Frente a la tragedia venezolana y las crisis de Sudamérica hay quienes todavía insisten en explicar las cosas a partir de repartir culpas externas y ven actuar la mano negra del “imperio” norteamericano por detrás. Desde luego, nadie es blanca paloma ni está libre de toda sospecha, pero esta vez todo indica que las causas directas de la debacle hay que buscarlas adentro, y sólo indirectamente en el nuevo modus operandi de la economía internacional, con China ocupando cada vez más un papel protagónico y no tanto Estados Unidos.
Es urgente desmontar mitos y no caer en el viejo vicio latinoamericano de pretender que todas las explicaciones y culpas de nuestros problemas vienen de afuera para con ello disculpar los desvaríos y excesos internos. En este caso se corre el riesgo de pasar por alto graves sucesos y sobre todo ante el horror de Venezuela resultar, al menos por omisión, cómplices de una situación que se está saliendo de control y en la cual Maduro y su gobierno tienen una alta responsabilidad histórica que no hay que condonar ni minimizar. Todavía no conocemos el desenlace final, pero el pueblo venezolano ha sufrido ya lo suficiente como para que podamos afirmar que se trata de uno de los puntos más bajos de nuestra historia latinoamericana reciente: por esto, también, la urgencia de una reflexión.

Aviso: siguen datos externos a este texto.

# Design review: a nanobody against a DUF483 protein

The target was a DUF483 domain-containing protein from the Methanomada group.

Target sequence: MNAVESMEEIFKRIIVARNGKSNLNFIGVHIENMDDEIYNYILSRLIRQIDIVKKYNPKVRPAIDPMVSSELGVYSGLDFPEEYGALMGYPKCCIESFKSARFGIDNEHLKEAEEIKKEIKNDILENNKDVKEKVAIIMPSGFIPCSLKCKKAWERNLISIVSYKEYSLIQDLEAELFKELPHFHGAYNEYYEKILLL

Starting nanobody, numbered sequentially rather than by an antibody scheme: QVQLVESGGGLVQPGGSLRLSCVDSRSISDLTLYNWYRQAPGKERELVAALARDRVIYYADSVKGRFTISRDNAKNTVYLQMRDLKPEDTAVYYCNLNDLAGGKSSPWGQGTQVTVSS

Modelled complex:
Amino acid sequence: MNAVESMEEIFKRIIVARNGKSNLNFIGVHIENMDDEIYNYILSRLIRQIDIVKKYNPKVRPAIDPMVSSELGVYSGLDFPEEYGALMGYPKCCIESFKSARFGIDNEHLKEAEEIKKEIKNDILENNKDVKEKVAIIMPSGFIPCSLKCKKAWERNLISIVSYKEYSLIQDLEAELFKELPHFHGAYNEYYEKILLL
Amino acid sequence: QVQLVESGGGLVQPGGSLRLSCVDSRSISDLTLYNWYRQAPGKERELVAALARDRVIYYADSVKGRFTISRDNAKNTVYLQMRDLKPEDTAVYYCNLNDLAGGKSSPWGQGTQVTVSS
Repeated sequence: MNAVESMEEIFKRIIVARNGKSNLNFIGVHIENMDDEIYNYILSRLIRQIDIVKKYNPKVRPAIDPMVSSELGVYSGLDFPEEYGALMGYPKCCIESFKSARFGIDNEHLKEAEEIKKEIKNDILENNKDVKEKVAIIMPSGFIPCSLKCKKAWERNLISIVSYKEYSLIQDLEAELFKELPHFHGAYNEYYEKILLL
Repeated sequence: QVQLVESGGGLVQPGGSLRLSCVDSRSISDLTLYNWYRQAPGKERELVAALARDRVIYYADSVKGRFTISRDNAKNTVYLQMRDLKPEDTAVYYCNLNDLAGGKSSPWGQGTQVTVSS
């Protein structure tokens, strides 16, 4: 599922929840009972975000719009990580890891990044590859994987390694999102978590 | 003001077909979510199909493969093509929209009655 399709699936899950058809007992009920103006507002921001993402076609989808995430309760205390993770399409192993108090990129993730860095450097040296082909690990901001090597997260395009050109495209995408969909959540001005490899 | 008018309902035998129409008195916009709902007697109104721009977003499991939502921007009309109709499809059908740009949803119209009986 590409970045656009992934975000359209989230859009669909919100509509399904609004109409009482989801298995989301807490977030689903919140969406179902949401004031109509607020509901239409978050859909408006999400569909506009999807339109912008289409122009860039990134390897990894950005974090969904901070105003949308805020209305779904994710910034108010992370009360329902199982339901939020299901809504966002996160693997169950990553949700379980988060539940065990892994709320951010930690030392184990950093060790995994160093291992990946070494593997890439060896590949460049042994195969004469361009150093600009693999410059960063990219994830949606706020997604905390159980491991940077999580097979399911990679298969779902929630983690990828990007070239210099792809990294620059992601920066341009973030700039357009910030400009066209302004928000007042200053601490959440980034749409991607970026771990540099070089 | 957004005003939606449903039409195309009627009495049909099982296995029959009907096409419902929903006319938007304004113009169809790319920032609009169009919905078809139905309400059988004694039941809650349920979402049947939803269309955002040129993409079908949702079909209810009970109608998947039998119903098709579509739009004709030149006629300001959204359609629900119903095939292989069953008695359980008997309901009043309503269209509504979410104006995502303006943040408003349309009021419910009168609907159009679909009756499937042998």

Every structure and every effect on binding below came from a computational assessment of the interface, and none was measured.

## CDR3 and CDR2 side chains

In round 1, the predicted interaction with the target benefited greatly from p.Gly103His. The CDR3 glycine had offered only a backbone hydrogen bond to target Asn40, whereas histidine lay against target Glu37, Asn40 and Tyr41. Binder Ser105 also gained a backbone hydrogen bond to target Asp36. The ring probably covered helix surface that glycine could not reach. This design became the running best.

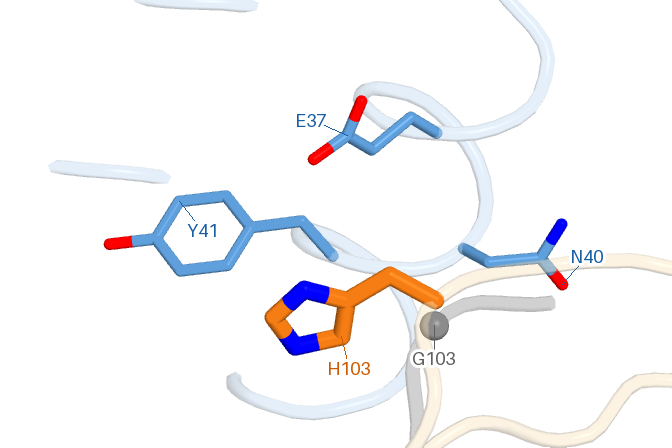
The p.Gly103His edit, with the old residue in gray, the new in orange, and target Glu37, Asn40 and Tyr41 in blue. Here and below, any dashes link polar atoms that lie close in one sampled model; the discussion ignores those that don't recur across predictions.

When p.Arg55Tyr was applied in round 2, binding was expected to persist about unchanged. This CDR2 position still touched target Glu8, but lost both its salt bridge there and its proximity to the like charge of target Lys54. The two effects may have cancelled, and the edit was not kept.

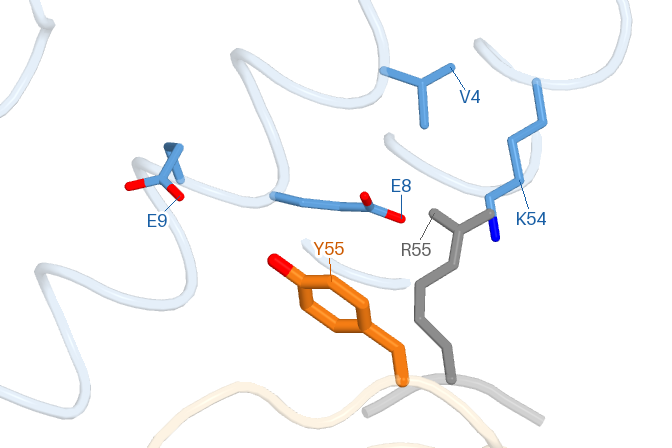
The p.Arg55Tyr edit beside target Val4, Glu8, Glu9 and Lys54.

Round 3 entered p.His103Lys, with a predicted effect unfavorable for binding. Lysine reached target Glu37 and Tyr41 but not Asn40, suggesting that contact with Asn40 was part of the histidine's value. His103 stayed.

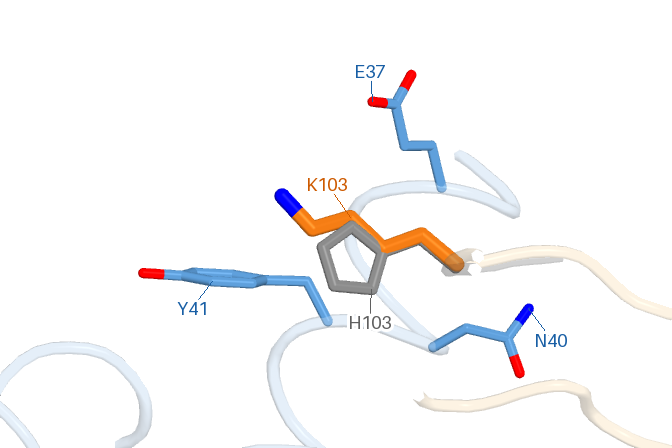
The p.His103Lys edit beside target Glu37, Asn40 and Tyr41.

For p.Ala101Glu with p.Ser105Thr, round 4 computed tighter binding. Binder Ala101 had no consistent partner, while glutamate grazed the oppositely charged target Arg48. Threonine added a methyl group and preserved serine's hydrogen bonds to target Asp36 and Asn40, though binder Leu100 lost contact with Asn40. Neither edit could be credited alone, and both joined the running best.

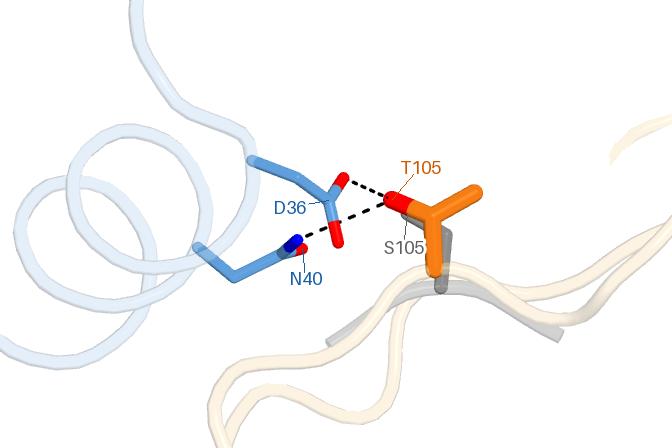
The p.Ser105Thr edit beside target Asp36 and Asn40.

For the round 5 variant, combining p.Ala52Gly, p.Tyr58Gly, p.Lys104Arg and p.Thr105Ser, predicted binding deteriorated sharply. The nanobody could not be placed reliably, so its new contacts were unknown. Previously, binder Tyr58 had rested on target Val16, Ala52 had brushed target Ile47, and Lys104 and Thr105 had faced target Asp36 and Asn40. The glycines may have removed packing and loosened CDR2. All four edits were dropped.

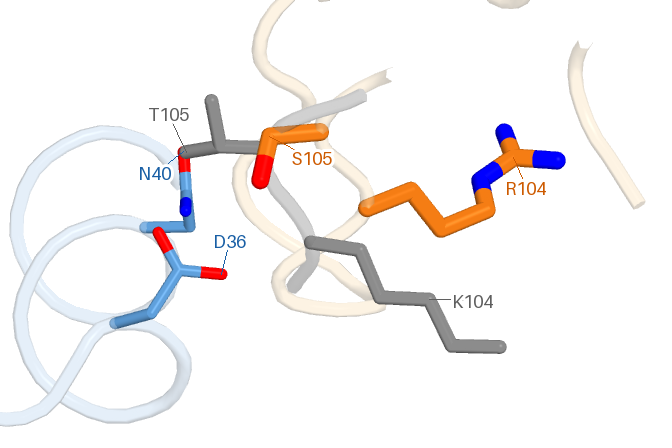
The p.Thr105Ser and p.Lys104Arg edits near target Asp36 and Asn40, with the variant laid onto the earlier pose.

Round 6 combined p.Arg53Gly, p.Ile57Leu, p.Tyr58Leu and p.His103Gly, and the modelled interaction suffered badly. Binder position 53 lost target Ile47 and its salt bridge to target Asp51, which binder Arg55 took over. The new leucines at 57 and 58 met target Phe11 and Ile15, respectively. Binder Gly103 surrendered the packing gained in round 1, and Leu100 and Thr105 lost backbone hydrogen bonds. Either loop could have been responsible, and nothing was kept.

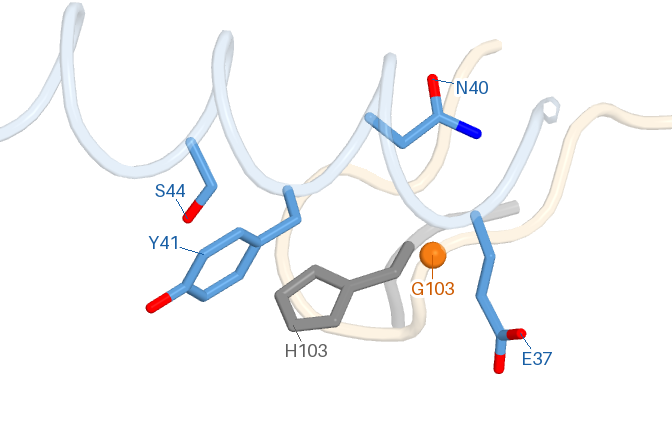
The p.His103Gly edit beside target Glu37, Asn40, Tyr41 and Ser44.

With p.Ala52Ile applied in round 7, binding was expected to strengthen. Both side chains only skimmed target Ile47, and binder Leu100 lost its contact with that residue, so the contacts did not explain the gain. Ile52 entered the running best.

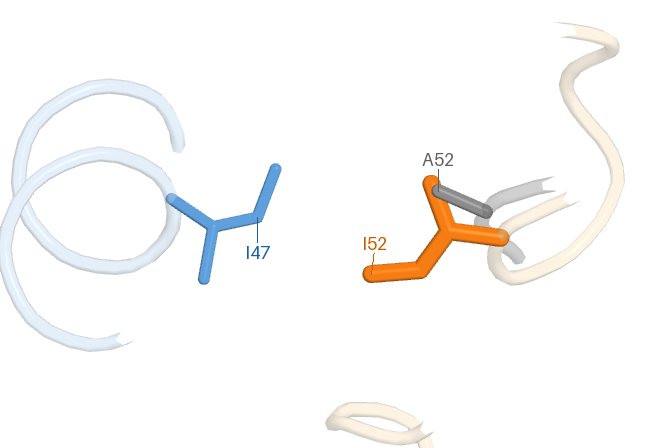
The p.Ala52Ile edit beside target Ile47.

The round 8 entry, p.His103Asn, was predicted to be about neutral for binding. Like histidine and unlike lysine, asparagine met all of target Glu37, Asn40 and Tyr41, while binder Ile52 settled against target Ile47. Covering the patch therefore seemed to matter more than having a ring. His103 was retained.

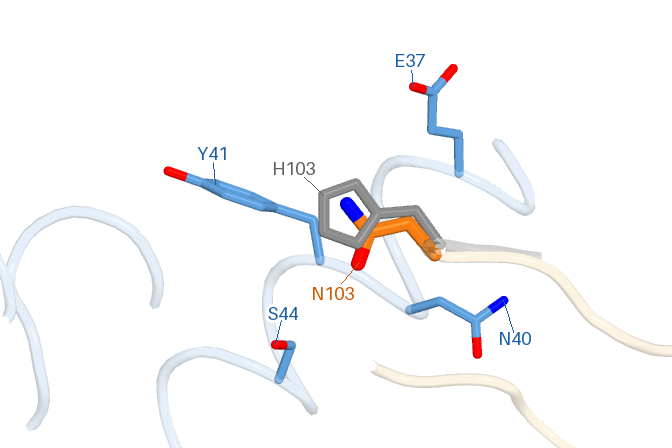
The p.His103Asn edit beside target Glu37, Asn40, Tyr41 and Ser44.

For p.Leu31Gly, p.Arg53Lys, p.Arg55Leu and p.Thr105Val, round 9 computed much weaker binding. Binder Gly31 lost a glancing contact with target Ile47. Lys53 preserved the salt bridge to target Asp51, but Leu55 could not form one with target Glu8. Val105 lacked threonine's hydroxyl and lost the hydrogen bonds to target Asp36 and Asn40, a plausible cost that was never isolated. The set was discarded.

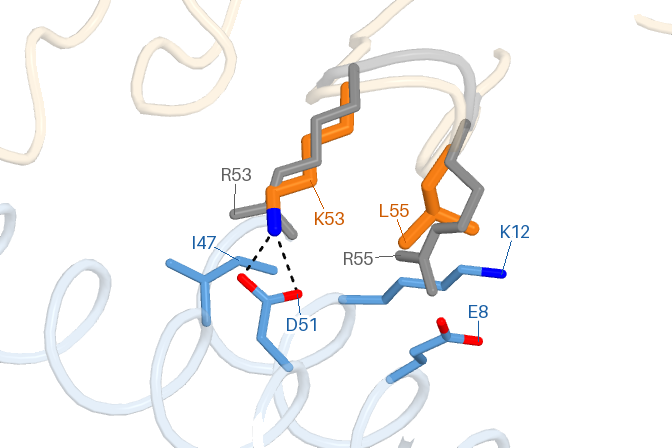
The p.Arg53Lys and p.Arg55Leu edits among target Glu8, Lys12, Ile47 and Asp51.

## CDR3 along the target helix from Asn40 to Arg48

Para afirmarlo de entrada: en los años del gran auge, sobre todo sudamericano, de la primera década del siglo XXI, es cierto, se dieron en racimo gobiernos considerados de izquierda, pero no conformaron ni por asomo un “modelo único” ni mucho menos paradigmático de una nueva izquierda latinoamericana. Fue una colección de experiencias e intentos populistas de diverso sentido y profundidad, jamás un cuerpo doctrinario coherente y políticamente unificado. Tómese en cuenta, por ejemplo, que ni el Brasil de Lula, ni la Argentina de los Kirchner, o el Uruguay de Pepe Mujica se alinearon o formaron parte del ALBA, tan prioritaria y entrañable para la Venezuela chavista y su país rector, Cuba.
Tras la “Década Perdida” y la profunda crisis de los años ochenta llegan al poder, por la vía democrática, un grupo de líderes de inspiración más o menos izquierdista, que reaccionan comprensiblemente contra los claros excesos de las políticas neoliberales de privatizaciones, retraimiento del Estado y libre mercado a ultranza que agudizaron las desigualdades y la pobreza de las mayorías. En la cruel y corrupta dictadura de derecha de Alberto Fujimori encontramos su expresión más brutal.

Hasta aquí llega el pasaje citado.